Blockchain is making inroads in all aspects of the financial markets, and it is now getting into the digitization of government bonds in Japan.
According to local reports, Japan is introducing a system that will allow the trading of Japanese government bonds (JGBs) round-the-clock, opening the door to more efficient liquidity utilization, lower costs, and quicker settlement times.
The goal is to introduce this system later this year to debut the securities as part of the repo market, where financial institutions are lending and borrowing funds with these bonds as collateral. The global repo market encompasses up to $4 trillion in daily repurchase agreements, and Japan accounts for 10% of this volume.

To achieve the tokenization of Japanese bonds, a new entity will be created with Progmat, a Japanese digital assets developer, at the helm, and participation of the largest Japanese banking groups and institutions like Tokio Marine Holdings, Daiwa Securities, and SBI Securities.
One of the most ambitious goals of the project is to shorten settlement times of these bonds, which are now traded and settled on the next business day. With the proposed tokenization, trading and settlement of these bonds will happen almost instantly, enhancing the capital efficiency of these operations.
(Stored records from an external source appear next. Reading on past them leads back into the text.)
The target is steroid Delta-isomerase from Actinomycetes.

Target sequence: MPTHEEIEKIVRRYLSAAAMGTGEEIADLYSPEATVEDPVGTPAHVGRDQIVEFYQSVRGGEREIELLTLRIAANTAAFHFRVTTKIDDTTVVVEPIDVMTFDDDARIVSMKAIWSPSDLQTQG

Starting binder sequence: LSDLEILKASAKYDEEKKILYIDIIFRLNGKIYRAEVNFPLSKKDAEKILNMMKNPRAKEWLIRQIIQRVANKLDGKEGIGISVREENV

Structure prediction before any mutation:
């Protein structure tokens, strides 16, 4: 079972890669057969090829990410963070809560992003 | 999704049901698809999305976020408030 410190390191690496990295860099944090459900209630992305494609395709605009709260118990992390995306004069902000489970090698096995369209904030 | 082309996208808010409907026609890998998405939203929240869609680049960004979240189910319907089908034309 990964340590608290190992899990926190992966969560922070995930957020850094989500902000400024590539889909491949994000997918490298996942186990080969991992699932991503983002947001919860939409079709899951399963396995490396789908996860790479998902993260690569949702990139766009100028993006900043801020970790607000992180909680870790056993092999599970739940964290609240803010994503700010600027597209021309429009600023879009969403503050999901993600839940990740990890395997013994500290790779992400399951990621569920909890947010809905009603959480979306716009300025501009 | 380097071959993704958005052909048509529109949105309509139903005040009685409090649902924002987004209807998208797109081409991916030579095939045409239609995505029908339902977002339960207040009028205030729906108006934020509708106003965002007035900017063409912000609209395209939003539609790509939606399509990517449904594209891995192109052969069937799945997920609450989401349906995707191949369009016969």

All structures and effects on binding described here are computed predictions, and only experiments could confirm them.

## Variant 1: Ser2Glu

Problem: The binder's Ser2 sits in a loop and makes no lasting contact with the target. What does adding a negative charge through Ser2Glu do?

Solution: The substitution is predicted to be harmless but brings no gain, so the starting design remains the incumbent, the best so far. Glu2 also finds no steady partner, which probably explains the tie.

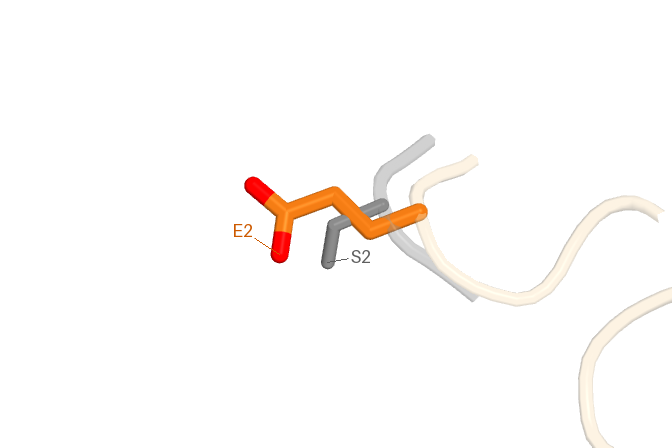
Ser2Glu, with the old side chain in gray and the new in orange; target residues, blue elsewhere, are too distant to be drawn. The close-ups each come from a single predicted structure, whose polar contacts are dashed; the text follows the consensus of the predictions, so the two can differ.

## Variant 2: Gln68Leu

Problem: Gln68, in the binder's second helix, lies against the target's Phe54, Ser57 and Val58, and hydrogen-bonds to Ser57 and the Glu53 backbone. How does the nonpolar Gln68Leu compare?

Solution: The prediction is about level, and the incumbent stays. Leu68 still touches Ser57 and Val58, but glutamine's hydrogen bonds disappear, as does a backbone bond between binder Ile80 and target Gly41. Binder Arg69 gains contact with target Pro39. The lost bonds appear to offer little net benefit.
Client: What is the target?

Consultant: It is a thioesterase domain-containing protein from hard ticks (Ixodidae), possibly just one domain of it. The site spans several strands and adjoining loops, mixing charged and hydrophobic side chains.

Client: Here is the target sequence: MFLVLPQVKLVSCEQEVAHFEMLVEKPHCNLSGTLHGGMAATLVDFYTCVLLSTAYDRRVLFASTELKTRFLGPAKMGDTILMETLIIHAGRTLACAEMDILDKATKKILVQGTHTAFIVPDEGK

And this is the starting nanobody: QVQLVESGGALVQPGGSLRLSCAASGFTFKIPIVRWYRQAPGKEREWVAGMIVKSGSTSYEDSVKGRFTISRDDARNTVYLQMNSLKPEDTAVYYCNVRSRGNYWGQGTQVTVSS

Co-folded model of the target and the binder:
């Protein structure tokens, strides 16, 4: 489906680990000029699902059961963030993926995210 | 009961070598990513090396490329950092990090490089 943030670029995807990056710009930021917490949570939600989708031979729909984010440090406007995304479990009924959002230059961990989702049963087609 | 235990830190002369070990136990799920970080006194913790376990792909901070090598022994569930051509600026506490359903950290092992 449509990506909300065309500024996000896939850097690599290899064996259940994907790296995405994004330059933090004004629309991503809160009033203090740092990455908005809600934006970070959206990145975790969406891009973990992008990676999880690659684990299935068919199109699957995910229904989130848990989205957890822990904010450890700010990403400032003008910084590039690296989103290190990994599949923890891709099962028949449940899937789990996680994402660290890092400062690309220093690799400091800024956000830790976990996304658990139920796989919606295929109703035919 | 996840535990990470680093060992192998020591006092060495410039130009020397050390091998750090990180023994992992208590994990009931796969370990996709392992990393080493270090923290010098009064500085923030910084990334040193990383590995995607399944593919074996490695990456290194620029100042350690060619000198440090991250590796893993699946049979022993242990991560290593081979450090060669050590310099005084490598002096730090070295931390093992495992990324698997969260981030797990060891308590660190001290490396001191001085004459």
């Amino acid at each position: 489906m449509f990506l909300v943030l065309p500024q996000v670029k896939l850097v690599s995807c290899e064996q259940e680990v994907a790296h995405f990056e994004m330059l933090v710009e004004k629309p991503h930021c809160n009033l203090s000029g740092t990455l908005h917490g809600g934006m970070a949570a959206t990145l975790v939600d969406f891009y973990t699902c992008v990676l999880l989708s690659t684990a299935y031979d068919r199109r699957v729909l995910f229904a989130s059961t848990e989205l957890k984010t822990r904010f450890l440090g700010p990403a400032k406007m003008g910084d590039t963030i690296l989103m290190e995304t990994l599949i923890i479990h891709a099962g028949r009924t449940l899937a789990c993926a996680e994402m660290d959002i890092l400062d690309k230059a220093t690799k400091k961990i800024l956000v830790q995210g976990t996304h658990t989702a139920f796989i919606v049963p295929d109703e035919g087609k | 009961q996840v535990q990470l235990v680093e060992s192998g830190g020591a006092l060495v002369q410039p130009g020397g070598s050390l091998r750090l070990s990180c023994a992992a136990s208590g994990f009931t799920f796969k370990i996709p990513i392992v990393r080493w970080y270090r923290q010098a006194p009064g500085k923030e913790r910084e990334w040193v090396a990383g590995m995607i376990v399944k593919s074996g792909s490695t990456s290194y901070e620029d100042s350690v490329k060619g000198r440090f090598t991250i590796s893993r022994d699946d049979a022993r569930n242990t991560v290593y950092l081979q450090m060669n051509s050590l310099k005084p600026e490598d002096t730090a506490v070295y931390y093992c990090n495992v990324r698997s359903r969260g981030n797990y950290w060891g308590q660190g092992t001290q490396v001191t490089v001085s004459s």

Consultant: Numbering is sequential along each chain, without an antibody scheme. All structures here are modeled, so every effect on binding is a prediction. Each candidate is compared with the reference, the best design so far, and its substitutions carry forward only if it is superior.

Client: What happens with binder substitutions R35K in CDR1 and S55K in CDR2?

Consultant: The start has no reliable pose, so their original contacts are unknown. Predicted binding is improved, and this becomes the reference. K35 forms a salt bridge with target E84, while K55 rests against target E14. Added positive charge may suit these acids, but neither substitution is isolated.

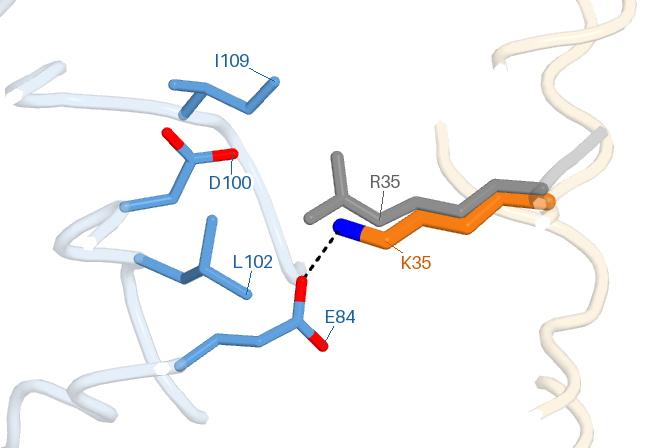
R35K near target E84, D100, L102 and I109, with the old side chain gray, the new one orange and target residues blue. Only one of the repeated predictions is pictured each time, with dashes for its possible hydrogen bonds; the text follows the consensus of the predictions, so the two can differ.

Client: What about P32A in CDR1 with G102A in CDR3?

The Japanese digital security market is still in its nascent stages, with only $2.3 billion issued, most representing real estate assets. Nonetheless, with this move, the market is ready to boom, as institutions will enter and bring trillions of yen in capital to support bond operations.
Japan’s push towards bond tokenization comes after other markets, including the U.S., are also undergoing similar changes. In December, the Depository Trust & Clearing Corporation (DTCC) unveiled an initiative to move U.S. treasuries on-chain.